Rep. Rashida Tlaib (D-Michigan) has flamed Democrats for misplaced priorities as they rage over the Trump administration’s leak of sensitive information on the U.S.’s bombing of Yemen earlier this month — but not over the strikes themselves, which reportedly killed dozens of civilians.
“More heat for using a group chat than for the bombing itself,” Tlaib said in a post on social media on Monday.
Tlaib’s post was in response to congressional Democrats and some Republicans demanding accountability after The Atlantic’s editor in chief Jeffrey Goldberg revealed in an article on Monday that he had been seemingly inadvertently looped in on sensitive war plans on the private messaging app Signal.
In the article, Goldberg discusses how he was included in a group chat with top U.S. officials, including Vice President J.D. Vance, Defense Secretary Pete Hegseth, Secretary of State Marco Rubio, National Security Adviser Mike Waltz, and others. In the chat entitled “Houthi PC small group,” which convened days before the March 15 and 16 U.S. strikes on Yemen, the officials discussed the impending strikes.
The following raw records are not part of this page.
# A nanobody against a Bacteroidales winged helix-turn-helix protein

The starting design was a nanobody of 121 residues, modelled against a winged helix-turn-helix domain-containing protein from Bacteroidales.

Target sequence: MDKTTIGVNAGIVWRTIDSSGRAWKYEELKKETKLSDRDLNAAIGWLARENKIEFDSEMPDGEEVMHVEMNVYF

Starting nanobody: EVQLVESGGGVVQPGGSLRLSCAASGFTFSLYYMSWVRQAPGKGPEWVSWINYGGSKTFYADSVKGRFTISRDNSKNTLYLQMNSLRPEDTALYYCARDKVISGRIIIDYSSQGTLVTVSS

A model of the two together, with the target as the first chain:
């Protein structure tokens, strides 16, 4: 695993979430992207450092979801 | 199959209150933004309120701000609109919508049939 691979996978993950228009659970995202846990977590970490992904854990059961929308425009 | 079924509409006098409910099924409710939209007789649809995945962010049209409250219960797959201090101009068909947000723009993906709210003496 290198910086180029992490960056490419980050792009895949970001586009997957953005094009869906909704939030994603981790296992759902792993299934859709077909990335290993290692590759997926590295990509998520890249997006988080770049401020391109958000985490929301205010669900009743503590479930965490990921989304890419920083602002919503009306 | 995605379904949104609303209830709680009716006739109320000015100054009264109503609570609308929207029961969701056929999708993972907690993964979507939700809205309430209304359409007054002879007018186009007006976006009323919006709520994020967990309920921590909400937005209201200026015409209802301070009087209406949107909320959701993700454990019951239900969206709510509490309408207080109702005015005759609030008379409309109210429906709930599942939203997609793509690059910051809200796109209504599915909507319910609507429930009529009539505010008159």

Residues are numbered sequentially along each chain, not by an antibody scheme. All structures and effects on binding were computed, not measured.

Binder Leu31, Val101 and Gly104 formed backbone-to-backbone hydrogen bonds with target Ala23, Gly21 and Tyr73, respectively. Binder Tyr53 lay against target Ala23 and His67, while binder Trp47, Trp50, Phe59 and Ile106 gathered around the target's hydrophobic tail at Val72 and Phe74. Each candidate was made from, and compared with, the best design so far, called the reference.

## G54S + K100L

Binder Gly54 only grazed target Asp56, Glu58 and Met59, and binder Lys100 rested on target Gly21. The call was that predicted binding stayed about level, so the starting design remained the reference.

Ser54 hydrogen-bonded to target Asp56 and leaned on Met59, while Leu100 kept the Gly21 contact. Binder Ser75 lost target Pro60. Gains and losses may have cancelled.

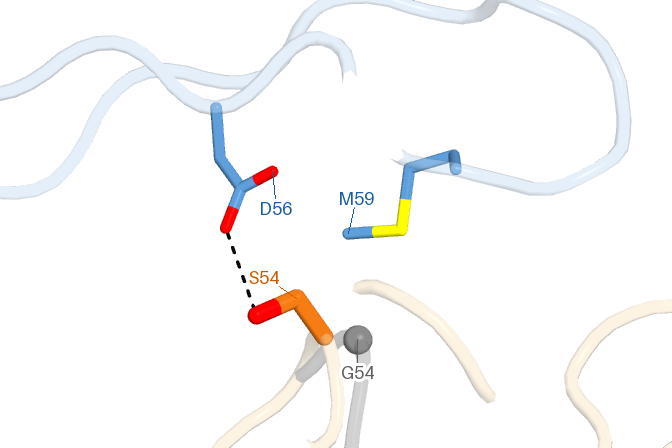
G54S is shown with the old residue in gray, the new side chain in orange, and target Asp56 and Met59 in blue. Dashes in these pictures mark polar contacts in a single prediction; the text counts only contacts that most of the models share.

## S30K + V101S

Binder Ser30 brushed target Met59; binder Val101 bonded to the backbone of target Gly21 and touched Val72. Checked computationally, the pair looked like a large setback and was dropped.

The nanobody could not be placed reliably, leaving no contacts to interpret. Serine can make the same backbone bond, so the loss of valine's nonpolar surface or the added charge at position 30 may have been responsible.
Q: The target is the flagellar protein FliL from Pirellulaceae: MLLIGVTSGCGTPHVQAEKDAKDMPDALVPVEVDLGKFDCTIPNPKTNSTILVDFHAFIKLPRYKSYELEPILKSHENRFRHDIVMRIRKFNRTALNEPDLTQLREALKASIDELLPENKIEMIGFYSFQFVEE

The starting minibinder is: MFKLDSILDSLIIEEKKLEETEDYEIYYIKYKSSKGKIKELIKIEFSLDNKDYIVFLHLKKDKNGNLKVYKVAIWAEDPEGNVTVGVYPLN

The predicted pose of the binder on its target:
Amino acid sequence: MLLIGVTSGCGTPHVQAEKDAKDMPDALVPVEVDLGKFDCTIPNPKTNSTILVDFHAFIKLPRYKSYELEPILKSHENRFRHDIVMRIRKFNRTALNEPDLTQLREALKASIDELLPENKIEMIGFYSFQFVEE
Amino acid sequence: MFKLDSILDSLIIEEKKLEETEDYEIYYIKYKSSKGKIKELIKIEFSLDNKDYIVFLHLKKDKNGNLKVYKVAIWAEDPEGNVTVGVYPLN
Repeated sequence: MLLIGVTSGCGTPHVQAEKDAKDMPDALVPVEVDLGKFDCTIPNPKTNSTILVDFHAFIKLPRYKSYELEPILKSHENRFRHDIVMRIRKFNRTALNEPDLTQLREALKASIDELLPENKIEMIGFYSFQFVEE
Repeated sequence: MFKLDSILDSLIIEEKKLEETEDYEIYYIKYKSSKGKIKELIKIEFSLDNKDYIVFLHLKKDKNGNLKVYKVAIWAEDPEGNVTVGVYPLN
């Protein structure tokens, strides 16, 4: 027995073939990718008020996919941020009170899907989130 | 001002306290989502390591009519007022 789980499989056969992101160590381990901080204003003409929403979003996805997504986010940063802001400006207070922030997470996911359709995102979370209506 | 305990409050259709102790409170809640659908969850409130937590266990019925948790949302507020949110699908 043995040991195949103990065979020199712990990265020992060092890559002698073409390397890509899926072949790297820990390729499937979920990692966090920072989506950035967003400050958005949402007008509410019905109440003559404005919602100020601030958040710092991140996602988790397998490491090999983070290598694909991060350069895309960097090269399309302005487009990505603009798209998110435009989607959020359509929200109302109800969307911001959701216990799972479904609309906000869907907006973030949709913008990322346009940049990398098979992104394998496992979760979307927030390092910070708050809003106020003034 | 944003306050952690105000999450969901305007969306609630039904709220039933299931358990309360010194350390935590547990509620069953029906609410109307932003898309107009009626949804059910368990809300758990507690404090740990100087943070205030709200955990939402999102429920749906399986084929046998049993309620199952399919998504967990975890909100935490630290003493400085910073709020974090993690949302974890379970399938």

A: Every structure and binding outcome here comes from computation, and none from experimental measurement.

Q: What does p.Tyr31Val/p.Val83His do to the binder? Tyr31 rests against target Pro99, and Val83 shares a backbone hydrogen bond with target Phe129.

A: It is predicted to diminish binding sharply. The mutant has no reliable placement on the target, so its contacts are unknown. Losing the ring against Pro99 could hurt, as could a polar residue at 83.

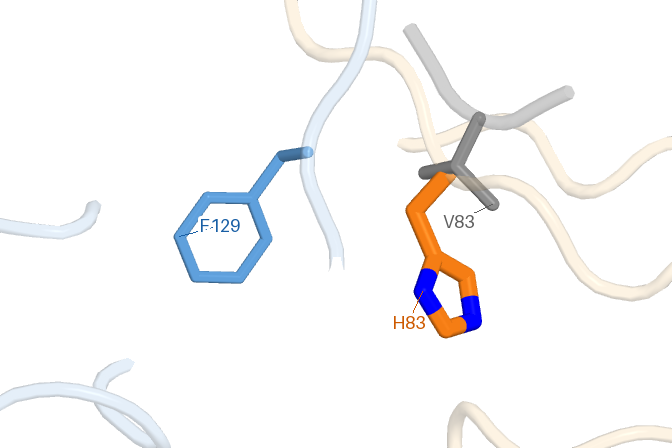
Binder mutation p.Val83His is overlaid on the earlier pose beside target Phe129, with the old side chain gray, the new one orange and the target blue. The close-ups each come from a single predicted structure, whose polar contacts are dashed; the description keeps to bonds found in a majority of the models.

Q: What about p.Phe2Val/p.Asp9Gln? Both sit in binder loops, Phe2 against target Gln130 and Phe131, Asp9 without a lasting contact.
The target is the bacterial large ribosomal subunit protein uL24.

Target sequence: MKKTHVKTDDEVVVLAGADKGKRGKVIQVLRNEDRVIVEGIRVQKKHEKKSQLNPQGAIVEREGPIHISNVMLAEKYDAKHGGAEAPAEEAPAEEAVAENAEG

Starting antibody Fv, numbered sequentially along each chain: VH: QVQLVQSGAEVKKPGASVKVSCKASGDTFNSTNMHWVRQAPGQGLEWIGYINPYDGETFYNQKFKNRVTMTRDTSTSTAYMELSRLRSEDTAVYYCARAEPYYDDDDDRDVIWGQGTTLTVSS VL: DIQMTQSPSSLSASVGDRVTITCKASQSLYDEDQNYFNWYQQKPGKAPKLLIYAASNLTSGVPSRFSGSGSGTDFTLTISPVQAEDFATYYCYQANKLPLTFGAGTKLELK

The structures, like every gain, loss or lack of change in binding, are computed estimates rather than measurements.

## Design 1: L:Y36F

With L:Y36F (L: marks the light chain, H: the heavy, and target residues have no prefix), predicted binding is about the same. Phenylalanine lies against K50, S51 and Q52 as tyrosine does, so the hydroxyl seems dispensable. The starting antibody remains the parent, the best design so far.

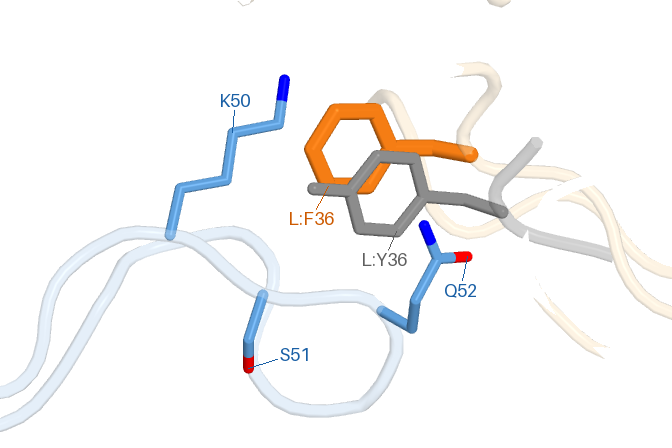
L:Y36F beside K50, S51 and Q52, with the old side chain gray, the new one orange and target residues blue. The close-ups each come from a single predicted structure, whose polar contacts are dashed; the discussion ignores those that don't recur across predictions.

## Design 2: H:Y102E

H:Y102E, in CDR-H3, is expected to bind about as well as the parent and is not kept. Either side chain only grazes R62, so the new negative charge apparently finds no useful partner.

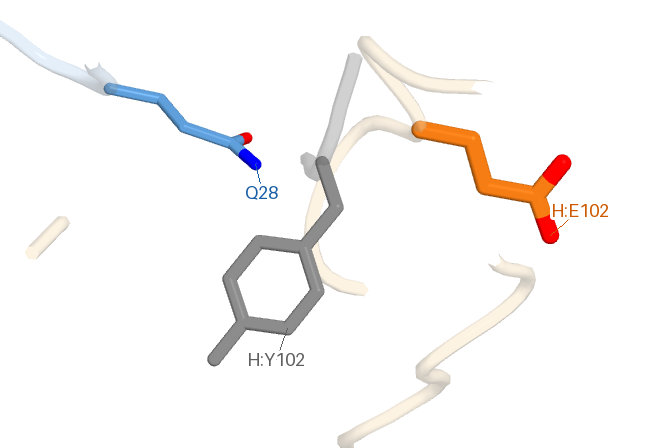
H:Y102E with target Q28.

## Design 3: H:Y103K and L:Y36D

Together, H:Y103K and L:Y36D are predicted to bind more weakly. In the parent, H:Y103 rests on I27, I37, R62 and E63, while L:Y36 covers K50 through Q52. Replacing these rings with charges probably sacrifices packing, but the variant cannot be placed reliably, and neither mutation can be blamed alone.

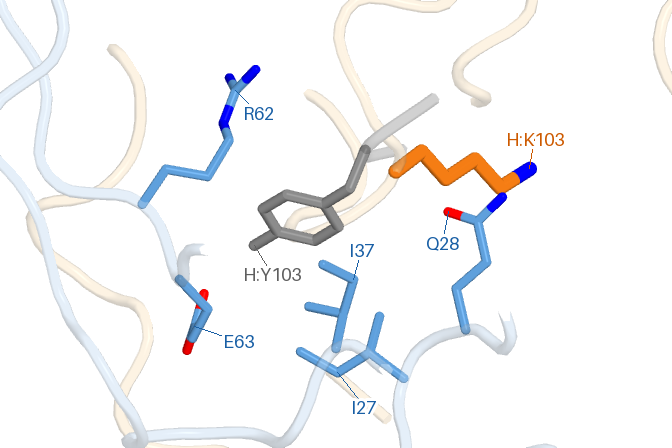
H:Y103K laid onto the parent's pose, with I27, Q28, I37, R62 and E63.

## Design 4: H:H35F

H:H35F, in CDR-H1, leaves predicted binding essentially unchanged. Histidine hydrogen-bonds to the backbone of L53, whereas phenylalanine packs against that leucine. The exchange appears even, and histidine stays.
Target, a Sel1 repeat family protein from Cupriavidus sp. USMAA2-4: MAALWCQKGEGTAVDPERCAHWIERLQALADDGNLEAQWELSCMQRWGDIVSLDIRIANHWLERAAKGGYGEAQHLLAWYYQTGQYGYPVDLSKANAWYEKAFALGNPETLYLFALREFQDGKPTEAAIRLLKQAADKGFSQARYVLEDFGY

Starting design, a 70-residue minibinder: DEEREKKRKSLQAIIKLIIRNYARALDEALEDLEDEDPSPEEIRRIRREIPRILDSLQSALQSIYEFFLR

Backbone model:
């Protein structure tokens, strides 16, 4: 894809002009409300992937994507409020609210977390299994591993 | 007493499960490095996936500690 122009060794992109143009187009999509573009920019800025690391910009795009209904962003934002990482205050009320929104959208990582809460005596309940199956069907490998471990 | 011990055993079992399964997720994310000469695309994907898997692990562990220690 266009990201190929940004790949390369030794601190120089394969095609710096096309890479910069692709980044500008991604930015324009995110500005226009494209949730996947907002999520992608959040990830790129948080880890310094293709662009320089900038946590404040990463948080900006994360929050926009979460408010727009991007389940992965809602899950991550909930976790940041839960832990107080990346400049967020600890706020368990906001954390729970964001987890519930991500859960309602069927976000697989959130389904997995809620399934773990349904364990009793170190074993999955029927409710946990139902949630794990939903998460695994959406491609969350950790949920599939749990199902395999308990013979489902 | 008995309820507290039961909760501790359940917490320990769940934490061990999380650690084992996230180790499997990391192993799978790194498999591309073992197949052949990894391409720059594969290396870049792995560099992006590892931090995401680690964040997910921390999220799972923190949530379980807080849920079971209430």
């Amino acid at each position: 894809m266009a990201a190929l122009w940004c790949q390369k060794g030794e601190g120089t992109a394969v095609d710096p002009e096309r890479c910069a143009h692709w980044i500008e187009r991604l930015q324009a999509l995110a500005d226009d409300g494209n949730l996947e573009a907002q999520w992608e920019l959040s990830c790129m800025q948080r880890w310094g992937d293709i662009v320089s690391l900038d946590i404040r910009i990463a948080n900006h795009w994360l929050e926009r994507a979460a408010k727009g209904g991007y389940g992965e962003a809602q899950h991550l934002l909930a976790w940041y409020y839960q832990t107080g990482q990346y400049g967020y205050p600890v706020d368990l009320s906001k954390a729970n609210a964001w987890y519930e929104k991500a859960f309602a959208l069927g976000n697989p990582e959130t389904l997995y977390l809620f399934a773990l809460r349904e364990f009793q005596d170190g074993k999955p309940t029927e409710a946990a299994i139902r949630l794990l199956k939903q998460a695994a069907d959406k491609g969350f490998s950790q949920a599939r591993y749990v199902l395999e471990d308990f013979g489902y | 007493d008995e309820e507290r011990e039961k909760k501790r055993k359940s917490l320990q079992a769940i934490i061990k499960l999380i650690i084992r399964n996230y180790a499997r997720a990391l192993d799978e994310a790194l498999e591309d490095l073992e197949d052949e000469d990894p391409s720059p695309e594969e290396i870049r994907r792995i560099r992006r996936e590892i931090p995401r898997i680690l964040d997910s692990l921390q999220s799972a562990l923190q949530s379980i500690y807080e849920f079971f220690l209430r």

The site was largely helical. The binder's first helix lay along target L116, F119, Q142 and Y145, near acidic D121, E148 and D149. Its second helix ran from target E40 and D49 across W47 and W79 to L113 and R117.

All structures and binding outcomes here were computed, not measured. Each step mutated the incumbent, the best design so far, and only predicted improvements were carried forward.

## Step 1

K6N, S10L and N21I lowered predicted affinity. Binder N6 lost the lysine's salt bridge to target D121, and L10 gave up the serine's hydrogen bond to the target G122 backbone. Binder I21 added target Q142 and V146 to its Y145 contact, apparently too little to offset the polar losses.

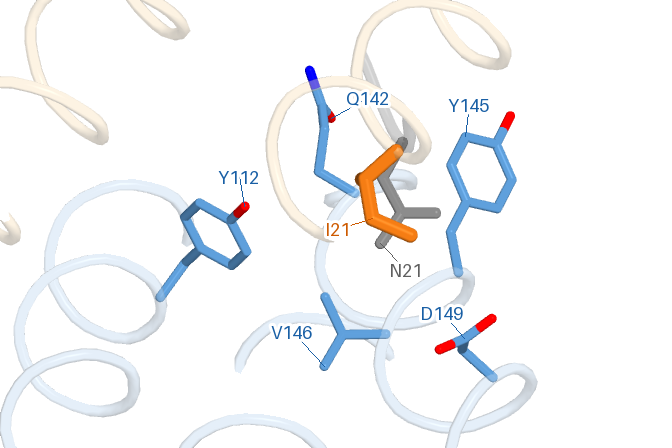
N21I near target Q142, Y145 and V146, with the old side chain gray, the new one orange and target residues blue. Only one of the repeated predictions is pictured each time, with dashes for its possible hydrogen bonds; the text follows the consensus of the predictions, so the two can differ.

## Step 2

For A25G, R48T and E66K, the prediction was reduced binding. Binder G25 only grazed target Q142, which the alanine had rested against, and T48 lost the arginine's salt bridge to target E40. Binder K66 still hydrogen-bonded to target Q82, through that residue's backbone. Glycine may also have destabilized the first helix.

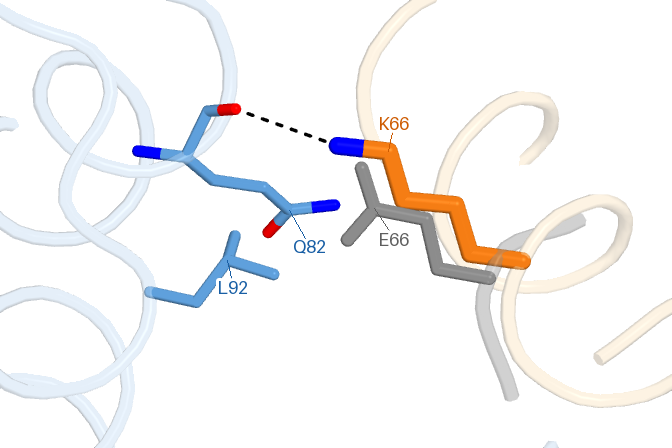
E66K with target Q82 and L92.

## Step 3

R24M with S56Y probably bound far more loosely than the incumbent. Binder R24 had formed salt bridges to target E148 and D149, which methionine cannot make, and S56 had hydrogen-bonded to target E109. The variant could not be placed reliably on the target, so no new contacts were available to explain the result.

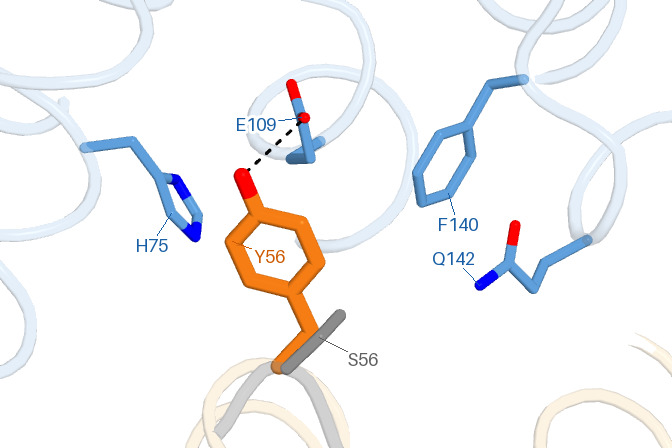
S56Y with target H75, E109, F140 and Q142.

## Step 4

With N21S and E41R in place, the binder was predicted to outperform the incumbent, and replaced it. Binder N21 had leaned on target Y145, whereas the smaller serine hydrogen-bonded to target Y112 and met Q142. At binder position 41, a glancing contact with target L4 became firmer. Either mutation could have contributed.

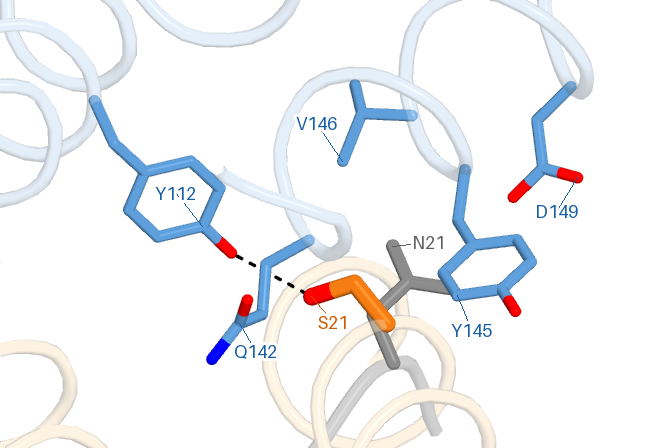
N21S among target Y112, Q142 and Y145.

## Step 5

Some lawmakers are calling for investigations into the leak, while others are calling for officials responsible to resign. “This is an outrageous national security breach and heads should roll,” said House Armed Services Committee member Rep. Chris Deluzio (D-Pennsylvania) to Axios. “We need a full investigation and hearing into this on the House Armed Services Committee, ASAP.”
However, as Tlaib pointed out, when the strikes happened — killing at least 53 people across Yemen, including over 30 civilians — they went largely ignored by lawmakers. Children were among those killed by the strikes, which Houthi officials said were a war crime.
To Tlaib’s point, the U.S. once again struck Yemen, one of the poorest countries in the world, on Tuesday. For the second time in as many weeks, the U.S. targeted the Al-Rasool Al-Azam Oncology Hospital, destroying the newly built cancer facility.
At least two people were killed by the renewed strikes, with 13 people injured. The administration has not made clear the goal of the strikes, but the effects on Yemen’s civilian population have been catastrophic: The U.S.’s years-long war on the country has helped create “one of the worst humanitarian crises in the world,” as human rights groups say, manufacturing a horrific famine affecting tens of millions of people.
And yet, the focus of the vast majority of news media on Monday and Tuesday was on the potential laws and norms broken by the leak of the war plans.
Politicians and former government officials have said that it is not just dangerous for such sensitive chats to take place on an app that could be breached by foreign officials, but also for officials to handle classified information so negligently. (Director of National Intelligence Tulsi Gabbard and CIA Director John Ratcliffe have denied that there was classified information shared in the chat, even though other top Republicans have acknowledged the officials’ mistake.)
The war itself, however, is unconstitutional, as Tlaib and other progressive lawmakers have previously said. Under both Presidents Joe Biden and Donald Trump, the U.S. has been bombing Yemen for over a year, effectively carrying out a war without authorization from Congress. Congressional authorization is required for military action like the airstrikes on Yemen.
Tlaib raised this issue when the Trump administration originally bombed Yemen earlier this month.
“Our country is addicted to wars,” she said. “There’s always money for bombs, but none to end homelessness in our country. Meanwhile, innocent lives in Yemen will suffer and a generation of children will live with the tragic consequences. Congress should decide to go to war, not the president.”